Ultima Online lead designer and A Theory of Fun for Game Design author Raphael "Raph" Koster has taken some time to reminisce about the development of Ultima Online now that the game has just turned 15.

I'm not sure if there's any way I can do justice to the memories of the lead designer of such a seminal title, who goes on to describe how the ideas for systems such as the resource one came out, the lawsuit over the game that Origin had to face and more, so I'm just going to quote him and hope it suffices:
An anecdote: We’re all meeting over the fact that we’re short on artists. It meant that we might lose the entire jungle biome.

I said to Starr, “If I can have a Wacom tablet, I can probably draw plants.”

Starr turned to Rick and said “Is he any good?”

Rick shrugged. “Yeah, he’s not bad.”

I got a Wacom tablet. And I did all of these. They were all drawn from issues of National Geographic that I brought in from home… that’s why there are several specifically Hawaiian plants there. Later, poor Chuck Crist had to go through and painstakingly remove the black edging from them — I hadn’t done them on a transparent layer.

That was far from the only art stuff I did on UO. All the design materials for UO went off to the lawyers when the lawsuit hit. It was a six foot tall stack of paper. I don’t actually think it ever came back. There was a printed out record of every patch. Design specs for everything. Detailed maps of every section of the world. For all I know, it is sitting in a legal file folder at EA somewhere… But I do have a few things from a sketchbook.

A lot of the time we were trying to solve problems like stairs, or buttresses. For those who recall the Mage Tower in Britain, I created the templates for arches and flying buttresses just for that building. Trinsic was the reason we got sloping walls at all. I also created the templates for how to do stairs, and later, sloping terrain.

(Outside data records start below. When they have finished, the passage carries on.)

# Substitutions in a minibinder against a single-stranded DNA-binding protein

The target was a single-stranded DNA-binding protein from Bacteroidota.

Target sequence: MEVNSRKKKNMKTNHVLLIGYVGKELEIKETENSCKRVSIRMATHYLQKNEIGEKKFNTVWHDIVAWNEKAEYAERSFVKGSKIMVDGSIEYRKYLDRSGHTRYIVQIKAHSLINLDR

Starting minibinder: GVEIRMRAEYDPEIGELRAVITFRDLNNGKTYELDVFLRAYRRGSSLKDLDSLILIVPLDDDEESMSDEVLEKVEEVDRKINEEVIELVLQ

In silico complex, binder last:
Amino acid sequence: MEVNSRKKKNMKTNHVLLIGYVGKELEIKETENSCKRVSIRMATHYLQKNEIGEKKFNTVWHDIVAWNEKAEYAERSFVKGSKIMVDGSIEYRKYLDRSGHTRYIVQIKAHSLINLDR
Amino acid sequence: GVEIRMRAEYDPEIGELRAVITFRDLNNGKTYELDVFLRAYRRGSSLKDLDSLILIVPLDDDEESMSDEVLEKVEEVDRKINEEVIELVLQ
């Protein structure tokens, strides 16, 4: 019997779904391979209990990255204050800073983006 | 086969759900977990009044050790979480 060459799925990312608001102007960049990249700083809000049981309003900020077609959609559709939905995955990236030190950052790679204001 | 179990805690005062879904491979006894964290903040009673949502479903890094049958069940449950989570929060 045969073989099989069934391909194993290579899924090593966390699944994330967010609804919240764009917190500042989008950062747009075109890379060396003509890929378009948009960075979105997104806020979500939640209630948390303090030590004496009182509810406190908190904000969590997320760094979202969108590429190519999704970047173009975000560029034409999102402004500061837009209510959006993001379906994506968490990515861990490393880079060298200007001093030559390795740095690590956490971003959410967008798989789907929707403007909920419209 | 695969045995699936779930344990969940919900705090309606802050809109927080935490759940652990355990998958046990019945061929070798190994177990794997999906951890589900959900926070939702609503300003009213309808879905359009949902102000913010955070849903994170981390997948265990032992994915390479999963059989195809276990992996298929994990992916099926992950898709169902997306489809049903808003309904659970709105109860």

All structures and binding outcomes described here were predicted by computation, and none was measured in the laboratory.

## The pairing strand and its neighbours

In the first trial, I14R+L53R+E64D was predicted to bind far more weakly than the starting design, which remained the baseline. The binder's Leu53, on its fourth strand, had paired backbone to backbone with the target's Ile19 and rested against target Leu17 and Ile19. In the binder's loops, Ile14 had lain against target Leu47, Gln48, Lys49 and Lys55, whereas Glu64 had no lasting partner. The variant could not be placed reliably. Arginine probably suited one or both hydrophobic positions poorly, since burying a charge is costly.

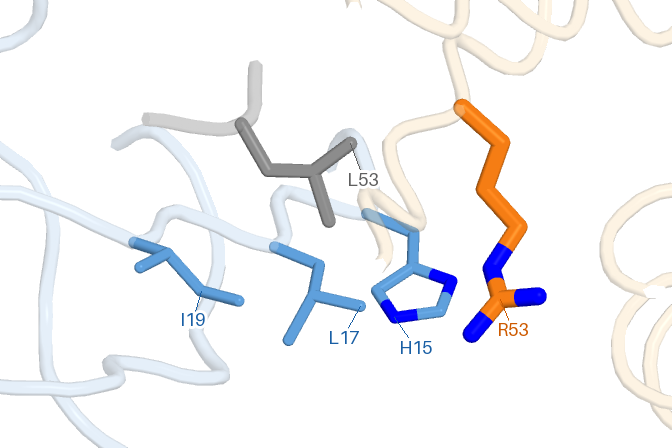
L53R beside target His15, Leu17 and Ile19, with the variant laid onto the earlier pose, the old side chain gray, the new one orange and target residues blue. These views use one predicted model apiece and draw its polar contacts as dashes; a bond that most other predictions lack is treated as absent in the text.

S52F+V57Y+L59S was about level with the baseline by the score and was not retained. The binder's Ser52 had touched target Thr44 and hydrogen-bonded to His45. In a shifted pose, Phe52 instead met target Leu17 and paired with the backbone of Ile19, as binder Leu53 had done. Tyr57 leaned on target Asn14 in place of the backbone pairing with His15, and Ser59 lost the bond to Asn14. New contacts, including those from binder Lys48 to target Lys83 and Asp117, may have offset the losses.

Eventually, of course, the game launched. And with it came a lot of press. I would be given faxed-in copies of articles from all over the world by the PR folks. Almost all of the reviews were middling to bad. 6 out of 10 was a pretty common score. (We did also get a pile of awards, including a couple for special achievement. We never got to see any of the trophies. They all went to EA HQ. I hear they are now all at Mythic).

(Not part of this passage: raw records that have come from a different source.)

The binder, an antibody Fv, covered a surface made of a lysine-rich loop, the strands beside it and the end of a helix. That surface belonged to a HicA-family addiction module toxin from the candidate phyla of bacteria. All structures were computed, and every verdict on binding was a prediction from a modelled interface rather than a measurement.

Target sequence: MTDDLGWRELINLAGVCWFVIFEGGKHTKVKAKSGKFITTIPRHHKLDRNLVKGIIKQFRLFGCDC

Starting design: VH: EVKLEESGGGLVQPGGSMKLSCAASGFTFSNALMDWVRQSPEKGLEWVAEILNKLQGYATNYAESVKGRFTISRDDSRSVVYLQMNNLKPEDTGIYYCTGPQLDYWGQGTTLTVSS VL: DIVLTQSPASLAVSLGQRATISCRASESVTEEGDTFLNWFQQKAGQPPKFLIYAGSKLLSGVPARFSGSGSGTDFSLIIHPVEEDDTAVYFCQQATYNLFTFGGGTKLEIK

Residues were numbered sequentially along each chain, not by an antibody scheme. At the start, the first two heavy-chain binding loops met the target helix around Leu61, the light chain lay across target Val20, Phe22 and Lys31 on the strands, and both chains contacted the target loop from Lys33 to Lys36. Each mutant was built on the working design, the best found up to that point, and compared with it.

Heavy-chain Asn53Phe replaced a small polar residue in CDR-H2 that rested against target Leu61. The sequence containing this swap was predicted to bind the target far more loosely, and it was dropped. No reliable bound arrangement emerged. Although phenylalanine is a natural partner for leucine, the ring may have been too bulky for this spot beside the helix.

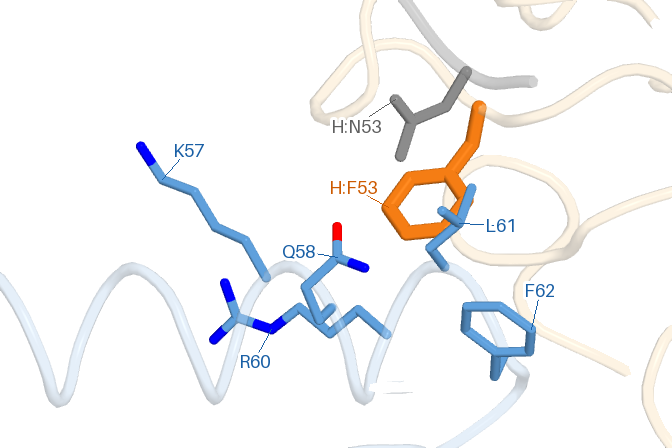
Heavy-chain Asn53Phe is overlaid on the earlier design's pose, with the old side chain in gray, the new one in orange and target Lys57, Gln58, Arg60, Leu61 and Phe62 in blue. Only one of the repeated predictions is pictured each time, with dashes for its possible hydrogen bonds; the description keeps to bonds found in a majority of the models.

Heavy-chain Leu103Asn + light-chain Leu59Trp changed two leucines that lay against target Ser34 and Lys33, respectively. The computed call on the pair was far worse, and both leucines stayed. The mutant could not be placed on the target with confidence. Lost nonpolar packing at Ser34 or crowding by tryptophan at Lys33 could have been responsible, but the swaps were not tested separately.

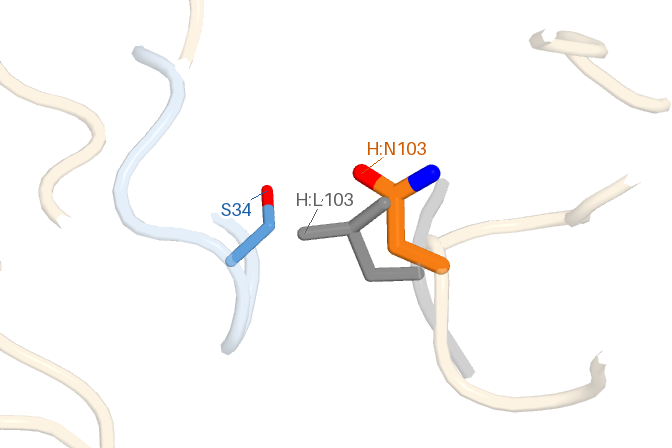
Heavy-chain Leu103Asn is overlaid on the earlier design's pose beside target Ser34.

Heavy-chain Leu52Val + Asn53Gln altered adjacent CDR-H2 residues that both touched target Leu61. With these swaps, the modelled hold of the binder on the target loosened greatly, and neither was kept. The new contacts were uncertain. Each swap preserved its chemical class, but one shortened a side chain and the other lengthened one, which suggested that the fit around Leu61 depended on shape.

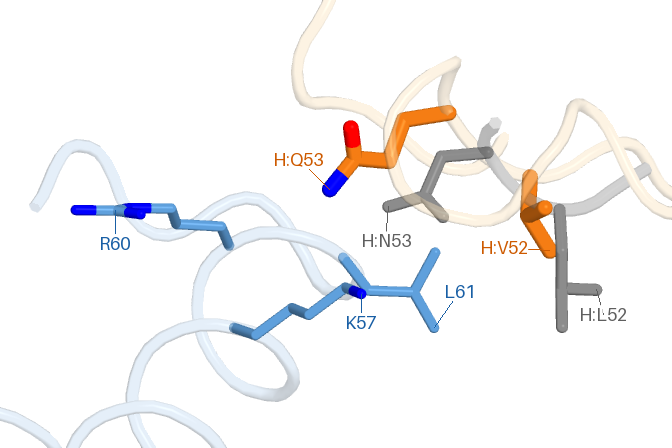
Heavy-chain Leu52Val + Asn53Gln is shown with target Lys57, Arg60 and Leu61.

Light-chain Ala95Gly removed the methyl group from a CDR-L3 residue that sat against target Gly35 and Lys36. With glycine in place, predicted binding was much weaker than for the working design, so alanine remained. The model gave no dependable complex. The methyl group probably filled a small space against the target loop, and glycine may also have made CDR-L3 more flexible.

In one of these pics you can see the faxed-in cover of Computer Games magazine… I had been slaving for weeks over a very cool and much more elaborately built environment called Teratha. It was a spider-worshipping culture that built its city around a volcano. It became the cover image for the magazine article — and was cut from the game a little while later. I was devastated… but we had to make a lot of cuts… I mean, three whole continents were the first to go…! I remember sketching stuff out for the cultures of the Lands of the Dark Unknown — I think some of this eventually became stuff used in the Lost Lands and in Elikki and some other locales in Britannia. So if you ever wondered where these extra islands and whatnot came from… like Ocllo… well, now you know.

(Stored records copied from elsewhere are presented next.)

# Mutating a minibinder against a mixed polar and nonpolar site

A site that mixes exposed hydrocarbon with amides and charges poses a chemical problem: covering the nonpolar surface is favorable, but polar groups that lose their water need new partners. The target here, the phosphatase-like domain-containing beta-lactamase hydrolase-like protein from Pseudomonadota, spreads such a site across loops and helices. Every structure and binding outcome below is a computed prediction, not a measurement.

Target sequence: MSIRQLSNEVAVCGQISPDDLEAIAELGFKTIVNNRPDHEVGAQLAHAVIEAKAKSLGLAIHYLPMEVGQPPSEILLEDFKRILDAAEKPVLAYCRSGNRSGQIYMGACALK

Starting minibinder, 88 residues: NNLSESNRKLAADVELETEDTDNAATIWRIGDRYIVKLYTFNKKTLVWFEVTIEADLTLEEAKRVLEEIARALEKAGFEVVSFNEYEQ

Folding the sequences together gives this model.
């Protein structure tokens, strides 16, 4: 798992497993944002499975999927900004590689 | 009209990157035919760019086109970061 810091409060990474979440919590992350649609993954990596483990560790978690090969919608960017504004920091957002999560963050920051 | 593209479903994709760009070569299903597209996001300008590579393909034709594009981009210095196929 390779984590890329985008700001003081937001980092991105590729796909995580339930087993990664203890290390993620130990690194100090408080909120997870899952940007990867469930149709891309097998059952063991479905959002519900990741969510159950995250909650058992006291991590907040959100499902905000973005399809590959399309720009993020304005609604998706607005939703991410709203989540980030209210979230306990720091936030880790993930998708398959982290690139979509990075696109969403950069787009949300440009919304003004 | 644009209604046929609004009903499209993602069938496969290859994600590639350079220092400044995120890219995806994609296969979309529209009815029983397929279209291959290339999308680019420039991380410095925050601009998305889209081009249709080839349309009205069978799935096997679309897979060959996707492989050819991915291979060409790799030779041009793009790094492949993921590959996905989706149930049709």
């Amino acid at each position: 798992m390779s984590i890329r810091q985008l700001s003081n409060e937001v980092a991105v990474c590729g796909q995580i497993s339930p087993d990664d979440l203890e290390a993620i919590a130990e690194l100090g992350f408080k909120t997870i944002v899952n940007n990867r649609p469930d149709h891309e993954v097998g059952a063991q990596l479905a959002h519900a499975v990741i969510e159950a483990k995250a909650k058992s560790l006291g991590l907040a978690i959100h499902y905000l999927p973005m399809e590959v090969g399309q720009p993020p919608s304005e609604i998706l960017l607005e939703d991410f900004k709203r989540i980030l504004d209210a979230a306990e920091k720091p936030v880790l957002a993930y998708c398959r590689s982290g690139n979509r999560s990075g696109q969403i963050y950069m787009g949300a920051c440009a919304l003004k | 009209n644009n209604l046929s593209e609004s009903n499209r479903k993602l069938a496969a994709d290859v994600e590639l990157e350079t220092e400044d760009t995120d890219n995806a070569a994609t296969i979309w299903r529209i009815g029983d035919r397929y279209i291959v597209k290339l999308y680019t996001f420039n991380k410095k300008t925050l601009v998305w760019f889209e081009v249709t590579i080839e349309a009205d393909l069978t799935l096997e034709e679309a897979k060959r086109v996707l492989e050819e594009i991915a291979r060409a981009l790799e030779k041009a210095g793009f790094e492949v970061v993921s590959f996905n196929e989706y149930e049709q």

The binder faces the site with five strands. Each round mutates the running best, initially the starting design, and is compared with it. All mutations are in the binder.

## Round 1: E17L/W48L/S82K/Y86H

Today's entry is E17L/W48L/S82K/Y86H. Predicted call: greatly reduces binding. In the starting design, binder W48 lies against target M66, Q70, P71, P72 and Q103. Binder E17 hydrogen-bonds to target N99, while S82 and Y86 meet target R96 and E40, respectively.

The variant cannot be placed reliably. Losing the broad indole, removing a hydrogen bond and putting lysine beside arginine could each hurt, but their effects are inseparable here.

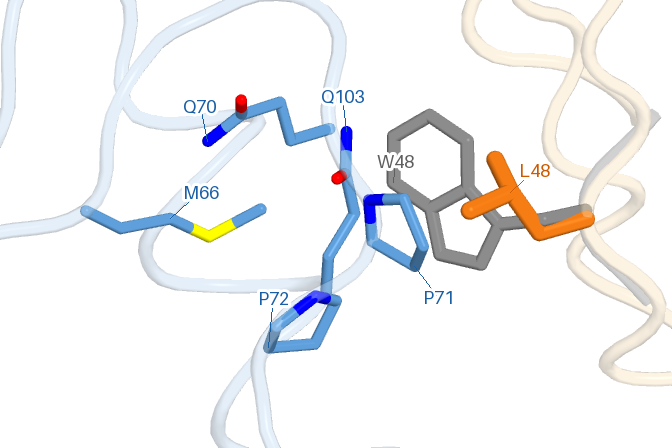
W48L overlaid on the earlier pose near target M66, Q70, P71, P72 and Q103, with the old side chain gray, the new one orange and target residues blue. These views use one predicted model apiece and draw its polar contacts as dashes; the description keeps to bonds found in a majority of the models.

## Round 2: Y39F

I also got a dozen or so emails and letters from fellow developers across the game industry — from Meridian 59, from Blizzard, from LucasArts and Bioware, full of praise. I printed them out and tacked them up on my office door. Marketing folks then asked me if they could use them in press materials and I told them no, they were never meant for the public. I still have those print-outs — and I am still not sharing them with you.